%%

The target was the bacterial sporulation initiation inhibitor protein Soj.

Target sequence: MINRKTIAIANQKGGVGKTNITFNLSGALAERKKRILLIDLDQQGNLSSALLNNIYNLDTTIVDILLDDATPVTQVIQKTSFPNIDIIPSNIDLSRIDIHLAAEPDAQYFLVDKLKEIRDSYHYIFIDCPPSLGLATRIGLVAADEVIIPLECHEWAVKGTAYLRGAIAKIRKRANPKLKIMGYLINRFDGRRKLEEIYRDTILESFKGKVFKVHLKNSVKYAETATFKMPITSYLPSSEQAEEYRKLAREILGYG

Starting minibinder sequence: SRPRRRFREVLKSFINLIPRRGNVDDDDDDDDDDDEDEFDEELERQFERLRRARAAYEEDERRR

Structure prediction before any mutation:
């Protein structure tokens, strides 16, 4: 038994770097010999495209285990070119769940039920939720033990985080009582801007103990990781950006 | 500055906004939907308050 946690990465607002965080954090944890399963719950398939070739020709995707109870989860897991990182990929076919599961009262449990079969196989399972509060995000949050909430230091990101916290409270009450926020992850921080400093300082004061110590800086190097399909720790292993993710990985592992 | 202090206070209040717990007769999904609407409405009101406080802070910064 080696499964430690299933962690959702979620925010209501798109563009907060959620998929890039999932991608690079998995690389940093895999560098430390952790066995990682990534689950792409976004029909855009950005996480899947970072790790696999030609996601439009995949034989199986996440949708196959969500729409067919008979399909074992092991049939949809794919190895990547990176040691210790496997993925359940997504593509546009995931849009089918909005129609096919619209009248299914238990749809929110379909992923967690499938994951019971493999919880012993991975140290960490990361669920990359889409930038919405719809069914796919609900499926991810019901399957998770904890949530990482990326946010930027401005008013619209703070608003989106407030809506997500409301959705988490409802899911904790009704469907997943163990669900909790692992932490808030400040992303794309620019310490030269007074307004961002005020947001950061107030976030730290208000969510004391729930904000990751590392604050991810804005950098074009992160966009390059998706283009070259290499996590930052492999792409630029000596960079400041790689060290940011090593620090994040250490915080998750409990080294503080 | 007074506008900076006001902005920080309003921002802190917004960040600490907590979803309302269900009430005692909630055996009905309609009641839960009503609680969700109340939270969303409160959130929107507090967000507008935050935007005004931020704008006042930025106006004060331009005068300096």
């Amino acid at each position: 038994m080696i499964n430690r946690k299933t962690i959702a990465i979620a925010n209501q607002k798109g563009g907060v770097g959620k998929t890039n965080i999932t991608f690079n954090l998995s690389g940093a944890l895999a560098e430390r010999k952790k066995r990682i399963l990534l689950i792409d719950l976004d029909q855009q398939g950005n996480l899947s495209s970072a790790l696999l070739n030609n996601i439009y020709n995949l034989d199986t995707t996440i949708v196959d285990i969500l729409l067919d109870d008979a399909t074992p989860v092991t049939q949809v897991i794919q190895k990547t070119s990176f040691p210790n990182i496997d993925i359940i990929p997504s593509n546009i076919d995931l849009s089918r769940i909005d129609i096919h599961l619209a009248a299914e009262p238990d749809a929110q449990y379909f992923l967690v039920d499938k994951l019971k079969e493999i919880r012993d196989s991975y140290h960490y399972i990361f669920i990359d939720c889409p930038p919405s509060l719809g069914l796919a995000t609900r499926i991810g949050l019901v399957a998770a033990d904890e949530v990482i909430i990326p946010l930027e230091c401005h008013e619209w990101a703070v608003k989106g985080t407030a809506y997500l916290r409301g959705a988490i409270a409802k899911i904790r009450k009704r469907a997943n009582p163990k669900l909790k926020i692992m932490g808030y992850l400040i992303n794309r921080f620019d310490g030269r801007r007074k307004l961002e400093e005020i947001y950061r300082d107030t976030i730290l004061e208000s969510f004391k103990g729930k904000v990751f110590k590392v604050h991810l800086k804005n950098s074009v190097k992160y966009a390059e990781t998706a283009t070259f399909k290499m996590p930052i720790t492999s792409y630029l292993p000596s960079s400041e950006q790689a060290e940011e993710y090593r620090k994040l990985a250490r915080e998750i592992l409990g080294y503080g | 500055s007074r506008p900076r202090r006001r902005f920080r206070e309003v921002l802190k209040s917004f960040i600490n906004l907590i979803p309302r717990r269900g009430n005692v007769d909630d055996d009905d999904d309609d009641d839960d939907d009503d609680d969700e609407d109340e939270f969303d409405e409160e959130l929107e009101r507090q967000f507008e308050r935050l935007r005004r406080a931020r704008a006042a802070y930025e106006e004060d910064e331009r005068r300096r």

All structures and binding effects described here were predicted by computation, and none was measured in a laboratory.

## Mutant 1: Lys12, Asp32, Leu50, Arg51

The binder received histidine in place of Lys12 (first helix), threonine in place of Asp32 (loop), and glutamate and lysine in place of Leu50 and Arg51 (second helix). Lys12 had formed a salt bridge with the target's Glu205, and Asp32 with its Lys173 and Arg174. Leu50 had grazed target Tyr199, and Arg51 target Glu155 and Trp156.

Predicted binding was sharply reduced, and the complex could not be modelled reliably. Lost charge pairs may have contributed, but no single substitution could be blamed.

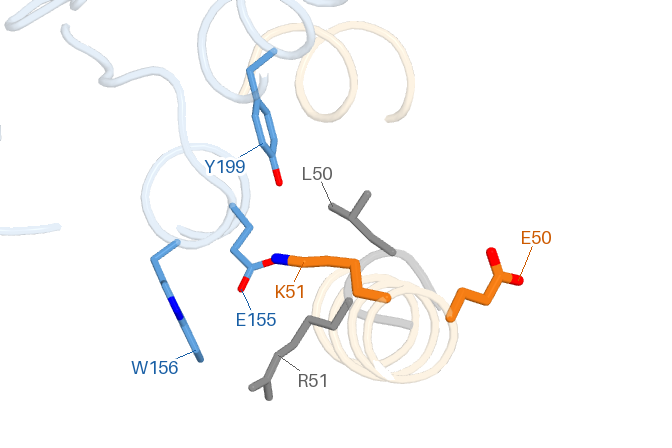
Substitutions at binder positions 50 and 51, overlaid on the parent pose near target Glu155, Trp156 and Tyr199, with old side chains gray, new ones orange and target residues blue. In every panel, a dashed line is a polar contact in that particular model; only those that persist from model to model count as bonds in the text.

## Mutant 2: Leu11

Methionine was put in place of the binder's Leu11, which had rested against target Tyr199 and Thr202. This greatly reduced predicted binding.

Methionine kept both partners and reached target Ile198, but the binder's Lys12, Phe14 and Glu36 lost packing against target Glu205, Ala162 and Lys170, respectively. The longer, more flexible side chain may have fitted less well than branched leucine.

%%

Instructions to follow: The answer must consist of every line from the listing above that includes the word "Mutant".

Task result:
## Mutant 1: Lys12, Asp32, Leu50, Arg51
## Mutant 2: Leu11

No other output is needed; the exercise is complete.